PROBLEM DESCRIPTION: The required output is every line from the one with "D46->S near target K56, G59 and K61." through the final line of the data below, unchanged.

══ THE DATA

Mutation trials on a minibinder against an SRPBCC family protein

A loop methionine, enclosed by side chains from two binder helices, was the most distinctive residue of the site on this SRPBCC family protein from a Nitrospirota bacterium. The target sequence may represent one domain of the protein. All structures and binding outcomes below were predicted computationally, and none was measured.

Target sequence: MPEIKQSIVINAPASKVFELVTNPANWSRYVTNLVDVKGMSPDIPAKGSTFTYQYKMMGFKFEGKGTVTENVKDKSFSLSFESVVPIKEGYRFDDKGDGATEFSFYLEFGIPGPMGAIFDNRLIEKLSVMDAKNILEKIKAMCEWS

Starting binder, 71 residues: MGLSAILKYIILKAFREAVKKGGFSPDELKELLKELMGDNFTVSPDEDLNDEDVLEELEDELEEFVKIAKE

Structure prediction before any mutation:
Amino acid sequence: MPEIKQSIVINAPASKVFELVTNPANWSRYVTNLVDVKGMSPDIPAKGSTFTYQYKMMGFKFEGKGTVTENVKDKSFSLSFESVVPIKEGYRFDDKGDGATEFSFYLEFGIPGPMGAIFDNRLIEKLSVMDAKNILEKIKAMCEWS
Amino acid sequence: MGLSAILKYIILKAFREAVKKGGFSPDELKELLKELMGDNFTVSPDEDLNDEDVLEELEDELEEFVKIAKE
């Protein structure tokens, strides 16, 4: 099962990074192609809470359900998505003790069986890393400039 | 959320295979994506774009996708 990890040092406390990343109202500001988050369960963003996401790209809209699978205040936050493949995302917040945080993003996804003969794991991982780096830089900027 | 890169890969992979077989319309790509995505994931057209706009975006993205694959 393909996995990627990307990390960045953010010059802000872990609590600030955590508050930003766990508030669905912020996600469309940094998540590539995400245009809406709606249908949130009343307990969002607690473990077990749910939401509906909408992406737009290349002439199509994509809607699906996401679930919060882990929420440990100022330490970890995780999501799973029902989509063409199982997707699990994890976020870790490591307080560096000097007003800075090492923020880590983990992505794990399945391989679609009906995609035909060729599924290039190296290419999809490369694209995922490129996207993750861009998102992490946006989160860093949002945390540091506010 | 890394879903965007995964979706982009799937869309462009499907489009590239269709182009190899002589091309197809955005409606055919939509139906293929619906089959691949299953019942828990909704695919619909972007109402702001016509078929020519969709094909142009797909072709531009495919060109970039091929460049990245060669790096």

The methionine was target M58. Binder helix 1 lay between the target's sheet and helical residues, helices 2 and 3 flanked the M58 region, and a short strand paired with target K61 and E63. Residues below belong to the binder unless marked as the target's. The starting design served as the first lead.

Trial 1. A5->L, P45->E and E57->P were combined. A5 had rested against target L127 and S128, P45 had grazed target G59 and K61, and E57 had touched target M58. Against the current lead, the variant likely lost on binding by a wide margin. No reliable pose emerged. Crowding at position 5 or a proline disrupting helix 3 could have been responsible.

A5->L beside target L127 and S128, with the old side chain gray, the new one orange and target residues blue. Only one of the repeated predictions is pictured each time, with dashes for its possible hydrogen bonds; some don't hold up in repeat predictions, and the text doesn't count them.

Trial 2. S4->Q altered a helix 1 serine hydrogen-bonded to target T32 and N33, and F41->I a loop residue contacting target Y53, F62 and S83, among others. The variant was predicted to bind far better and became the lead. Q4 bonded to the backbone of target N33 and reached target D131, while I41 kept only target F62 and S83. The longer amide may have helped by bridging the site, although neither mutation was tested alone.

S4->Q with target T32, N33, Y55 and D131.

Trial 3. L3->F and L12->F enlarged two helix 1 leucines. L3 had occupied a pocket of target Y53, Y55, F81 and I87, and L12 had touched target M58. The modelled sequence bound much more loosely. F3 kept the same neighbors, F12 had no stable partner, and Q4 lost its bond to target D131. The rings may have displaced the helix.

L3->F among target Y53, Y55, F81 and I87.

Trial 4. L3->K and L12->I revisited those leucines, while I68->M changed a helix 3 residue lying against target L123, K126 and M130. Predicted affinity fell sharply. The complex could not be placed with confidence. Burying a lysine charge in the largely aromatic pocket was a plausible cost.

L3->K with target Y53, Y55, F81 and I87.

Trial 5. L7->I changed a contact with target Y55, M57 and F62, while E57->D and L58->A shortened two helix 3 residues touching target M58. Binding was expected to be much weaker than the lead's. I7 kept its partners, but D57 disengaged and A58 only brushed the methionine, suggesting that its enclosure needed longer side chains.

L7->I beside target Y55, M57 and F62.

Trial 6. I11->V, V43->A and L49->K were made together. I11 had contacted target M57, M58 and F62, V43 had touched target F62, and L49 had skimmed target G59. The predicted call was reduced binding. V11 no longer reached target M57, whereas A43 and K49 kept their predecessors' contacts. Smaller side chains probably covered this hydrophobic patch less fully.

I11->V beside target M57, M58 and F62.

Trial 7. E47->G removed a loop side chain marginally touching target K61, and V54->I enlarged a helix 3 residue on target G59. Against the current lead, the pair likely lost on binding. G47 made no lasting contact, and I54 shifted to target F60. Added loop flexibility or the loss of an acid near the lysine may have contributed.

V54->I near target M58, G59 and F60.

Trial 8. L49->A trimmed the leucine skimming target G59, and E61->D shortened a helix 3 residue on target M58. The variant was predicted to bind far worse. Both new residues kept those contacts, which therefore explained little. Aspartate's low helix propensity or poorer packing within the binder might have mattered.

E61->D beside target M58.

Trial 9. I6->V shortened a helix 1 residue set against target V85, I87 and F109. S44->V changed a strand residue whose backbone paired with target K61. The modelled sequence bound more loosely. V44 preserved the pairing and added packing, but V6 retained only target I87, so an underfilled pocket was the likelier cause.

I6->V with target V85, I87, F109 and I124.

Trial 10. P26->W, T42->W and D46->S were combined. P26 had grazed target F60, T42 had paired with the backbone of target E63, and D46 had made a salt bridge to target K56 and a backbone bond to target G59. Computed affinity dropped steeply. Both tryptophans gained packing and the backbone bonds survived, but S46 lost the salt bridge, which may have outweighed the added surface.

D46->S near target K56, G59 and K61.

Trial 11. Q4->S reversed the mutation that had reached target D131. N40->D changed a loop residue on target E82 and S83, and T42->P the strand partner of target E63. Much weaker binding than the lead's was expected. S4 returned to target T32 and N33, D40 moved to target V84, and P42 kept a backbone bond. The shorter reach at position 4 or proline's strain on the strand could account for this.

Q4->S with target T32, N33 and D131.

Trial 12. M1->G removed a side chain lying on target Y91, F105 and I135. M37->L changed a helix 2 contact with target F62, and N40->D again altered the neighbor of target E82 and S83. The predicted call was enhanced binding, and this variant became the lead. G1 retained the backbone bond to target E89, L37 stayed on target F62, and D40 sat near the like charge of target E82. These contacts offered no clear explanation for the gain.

════

RESPONSE BELOW:
D46->S near target K56, G59 and K61.

Trial 11. Q4->S reversed the mutation that had reached target D131. N40->D changed a loop residue on target E82 and S83, and T42->P the strand partner of target E63. Much weaker binding than the lead's was expected. S4 returned to target T32 and N33, D40 moved to target V84, and P42 kept a backbone bond. The shorter reach at position 4 or proline's strain on the strand could account for this.

Q4->S with target T32, N33 and D131.

Trial 12. M1->G removed a side chain lying on target Y91, F105 and I135. M37->L changed a helix 2 contact with target F62, and N40->D again altered the neighbor of target E82 and S83. The predicted call was enhanced binding, and this variant became the lead. G1 retained the backbone bond to target E89, L37 stayed on target F62, and D40 sat near the like charge of target E82. These contacts offered no clear explanation for the gain.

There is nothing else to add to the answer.